Archaeostylus Temporal range: Late Pliocene (Waipipian) 3.6–3.0 Ma PreꞒ Ꞓ O S D C P T J K Pg N ↓

Scientific classification
- Kingdom: Animalia
- Phylum: Mollusca
- Class: Gastropoda
- Order: Stylommatophora
- Family: Bothriembryontidae
- Genus: †Archaeostylus
- Species: †A. manukauensis
- Binomial name: †Archaeostylus manukauensis Brook and Hayward, 2022

= Archaeostylus =

- Authority: Brook and Hayward, 2022

Species of gastropod

Archaeostylus manukauensis is an extinct species of flax snail, a large air-breathing land snail, a terrestrial pulmonate gastropod mollusc in the family Bothriembryontidae.

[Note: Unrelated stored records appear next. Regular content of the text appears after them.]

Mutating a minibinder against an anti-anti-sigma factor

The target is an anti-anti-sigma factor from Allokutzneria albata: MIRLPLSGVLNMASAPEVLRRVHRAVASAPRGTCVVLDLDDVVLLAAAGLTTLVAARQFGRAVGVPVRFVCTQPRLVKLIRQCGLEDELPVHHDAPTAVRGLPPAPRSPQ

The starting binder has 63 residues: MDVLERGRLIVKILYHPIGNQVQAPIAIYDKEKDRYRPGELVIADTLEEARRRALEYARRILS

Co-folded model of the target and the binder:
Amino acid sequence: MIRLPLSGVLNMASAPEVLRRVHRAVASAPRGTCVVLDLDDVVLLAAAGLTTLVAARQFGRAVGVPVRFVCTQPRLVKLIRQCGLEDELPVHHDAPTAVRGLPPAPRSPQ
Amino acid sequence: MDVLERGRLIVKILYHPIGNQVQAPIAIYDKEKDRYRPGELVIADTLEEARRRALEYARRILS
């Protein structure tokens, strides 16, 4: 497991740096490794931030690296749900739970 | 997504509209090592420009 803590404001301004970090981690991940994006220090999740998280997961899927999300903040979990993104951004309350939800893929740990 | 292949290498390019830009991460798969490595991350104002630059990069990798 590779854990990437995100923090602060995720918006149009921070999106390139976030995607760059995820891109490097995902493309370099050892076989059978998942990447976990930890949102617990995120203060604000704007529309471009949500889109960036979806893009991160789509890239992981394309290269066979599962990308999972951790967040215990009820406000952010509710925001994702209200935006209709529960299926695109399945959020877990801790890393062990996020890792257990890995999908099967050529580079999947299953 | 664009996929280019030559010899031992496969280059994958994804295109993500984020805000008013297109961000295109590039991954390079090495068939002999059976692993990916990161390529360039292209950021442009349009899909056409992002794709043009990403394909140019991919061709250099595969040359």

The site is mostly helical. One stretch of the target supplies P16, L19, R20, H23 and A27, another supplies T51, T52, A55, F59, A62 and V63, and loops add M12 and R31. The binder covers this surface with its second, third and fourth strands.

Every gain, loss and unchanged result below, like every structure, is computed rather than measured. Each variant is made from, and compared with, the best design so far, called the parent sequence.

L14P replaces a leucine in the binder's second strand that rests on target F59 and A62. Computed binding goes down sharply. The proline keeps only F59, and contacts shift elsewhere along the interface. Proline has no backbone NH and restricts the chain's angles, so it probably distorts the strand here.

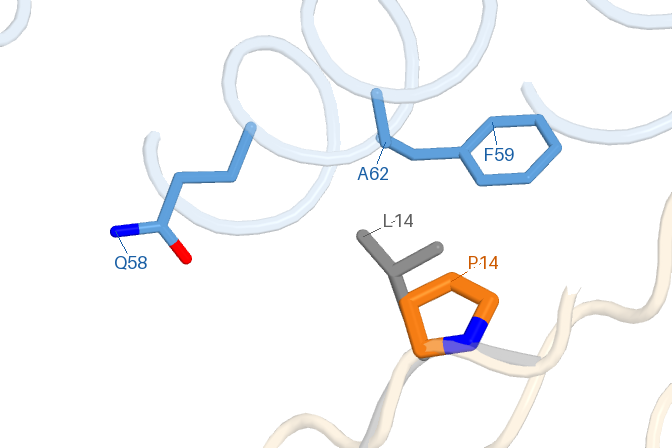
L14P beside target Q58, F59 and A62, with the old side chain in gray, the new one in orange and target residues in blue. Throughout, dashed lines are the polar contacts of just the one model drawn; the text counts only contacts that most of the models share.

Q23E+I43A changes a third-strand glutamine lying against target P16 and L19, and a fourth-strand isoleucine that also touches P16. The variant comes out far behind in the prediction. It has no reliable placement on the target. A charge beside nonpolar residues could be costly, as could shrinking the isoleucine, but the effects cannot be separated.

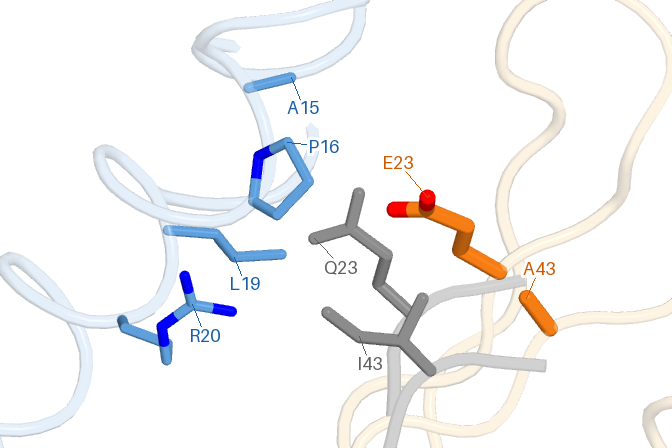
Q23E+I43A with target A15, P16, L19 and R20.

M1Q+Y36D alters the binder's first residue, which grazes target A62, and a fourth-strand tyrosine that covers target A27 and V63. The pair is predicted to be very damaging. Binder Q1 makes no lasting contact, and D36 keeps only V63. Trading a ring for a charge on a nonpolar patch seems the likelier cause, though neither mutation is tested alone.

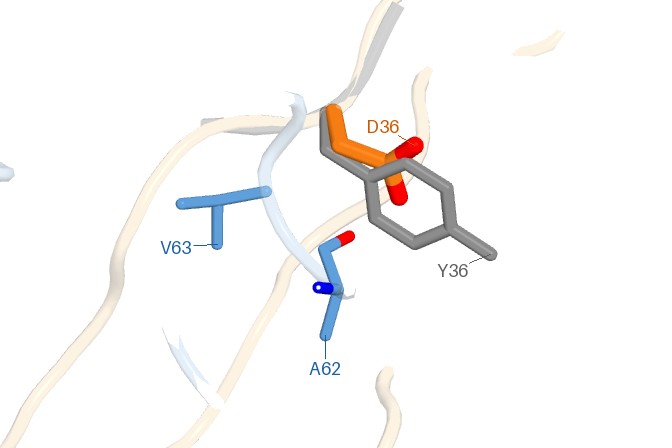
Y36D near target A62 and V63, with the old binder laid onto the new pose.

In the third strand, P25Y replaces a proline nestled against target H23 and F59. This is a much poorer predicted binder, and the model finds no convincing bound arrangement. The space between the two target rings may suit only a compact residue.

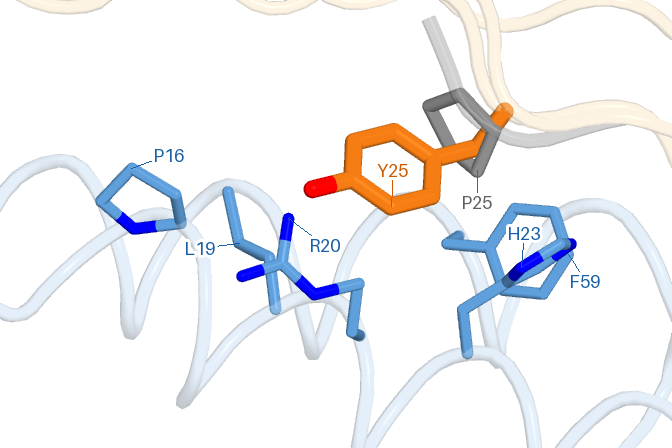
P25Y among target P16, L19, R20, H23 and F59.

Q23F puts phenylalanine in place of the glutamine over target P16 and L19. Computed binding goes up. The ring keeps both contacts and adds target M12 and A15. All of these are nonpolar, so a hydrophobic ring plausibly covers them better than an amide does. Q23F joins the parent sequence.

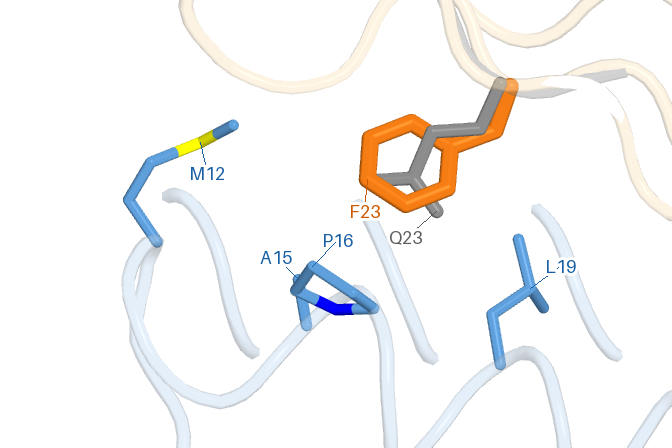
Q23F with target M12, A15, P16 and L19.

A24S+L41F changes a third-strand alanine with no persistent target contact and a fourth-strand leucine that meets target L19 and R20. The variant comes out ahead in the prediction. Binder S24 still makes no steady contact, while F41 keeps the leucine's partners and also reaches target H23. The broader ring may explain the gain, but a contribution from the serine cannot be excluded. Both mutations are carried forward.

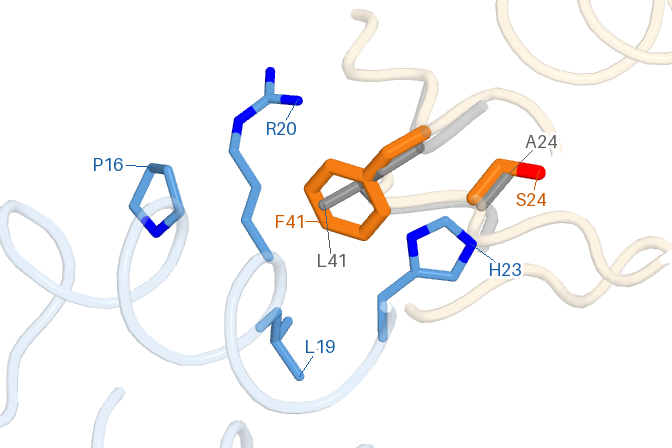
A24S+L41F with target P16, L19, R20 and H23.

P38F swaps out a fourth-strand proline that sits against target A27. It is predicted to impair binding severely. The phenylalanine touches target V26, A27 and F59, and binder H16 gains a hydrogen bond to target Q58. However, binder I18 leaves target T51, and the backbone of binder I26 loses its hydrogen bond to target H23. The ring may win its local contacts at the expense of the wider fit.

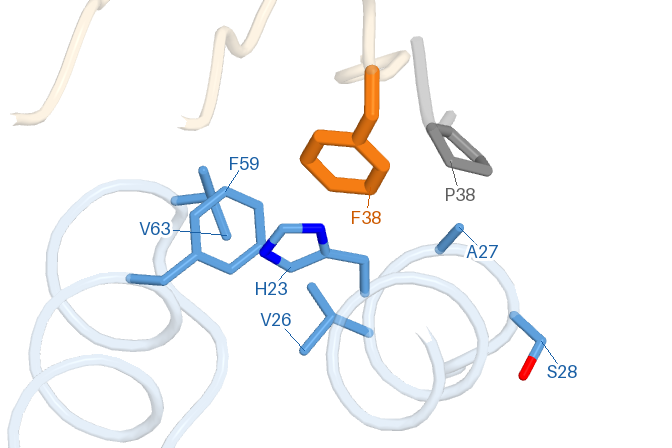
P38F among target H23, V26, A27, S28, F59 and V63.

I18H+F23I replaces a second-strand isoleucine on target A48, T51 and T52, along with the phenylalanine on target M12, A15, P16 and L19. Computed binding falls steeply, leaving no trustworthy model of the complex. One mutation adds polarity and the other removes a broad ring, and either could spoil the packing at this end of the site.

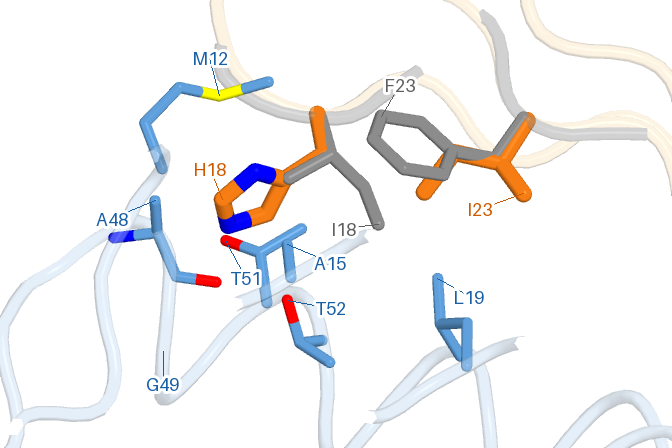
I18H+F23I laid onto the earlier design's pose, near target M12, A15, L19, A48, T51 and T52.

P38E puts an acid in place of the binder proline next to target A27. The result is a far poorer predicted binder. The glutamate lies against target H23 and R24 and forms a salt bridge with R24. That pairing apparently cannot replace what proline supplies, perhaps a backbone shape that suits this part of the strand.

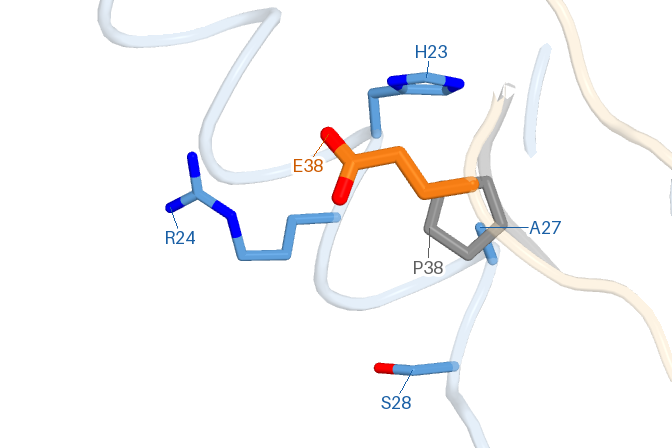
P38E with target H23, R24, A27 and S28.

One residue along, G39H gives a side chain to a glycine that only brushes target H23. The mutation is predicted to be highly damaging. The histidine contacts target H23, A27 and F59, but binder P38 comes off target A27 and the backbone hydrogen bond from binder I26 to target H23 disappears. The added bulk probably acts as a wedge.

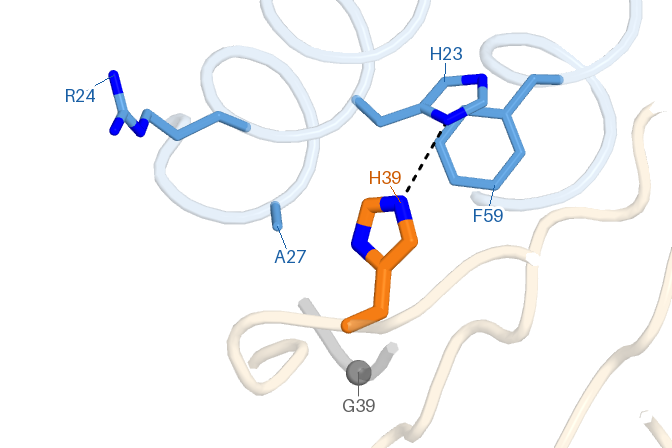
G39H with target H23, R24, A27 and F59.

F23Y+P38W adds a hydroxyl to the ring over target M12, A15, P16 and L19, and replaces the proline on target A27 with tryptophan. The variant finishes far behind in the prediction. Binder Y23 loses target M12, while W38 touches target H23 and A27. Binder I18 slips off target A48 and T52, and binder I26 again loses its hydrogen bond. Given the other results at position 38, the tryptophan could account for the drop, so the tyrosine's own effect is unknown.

This species is the typetaxon and only member of the monotypic genus Archaeostylus, found in Pliocene age sediments of northern New Zealand. Archaeostylus is thought to represent an extinct, sister lineage to the modern flax snail species currently living in New Zealand, and is not a direct ancestor.

==Description==
Archaeostylus manukauensis has a large 60.2–70.4 mm long shell that is thin, elongate-conical, and slightly dorso-ventrally compressed. Unlike other genera of flax snail, A. manukauensis lacks a thickened outer lip surrounding its aperture, and instead possesses a thin peristome with a collabral callus ridge on the palatal wall. In all of the specimens studied, a broad, shelf-like callus ridge extends from top of aperture almost to the base of the columella, bearing a flattened, irregularly rounded, tongue-like projection on its upper part.

== Distribution and habitat ==
Fossils of this extinct land snail species are known only from the Late Pliocene/Waipipian (~3.6–3.0 Ma) Māngere Shellbed, located approximately 30 m below the suburb of Mangere, Auckland. It is currently regarded as one of the two oldest known flax snails species represented in the fossil record, along with a single specimen of another species (Maoristylus pliocenica) also from the Māngere Shellbed. A. manukauensis presumably inhabited lowland broadleaf forest and scrub habitats, similar to recent species of flax snail. Its buoyant shells likely ended up in marine shellbed deposits after being washed to the coast in streams, or in run-off after heavy rainfall.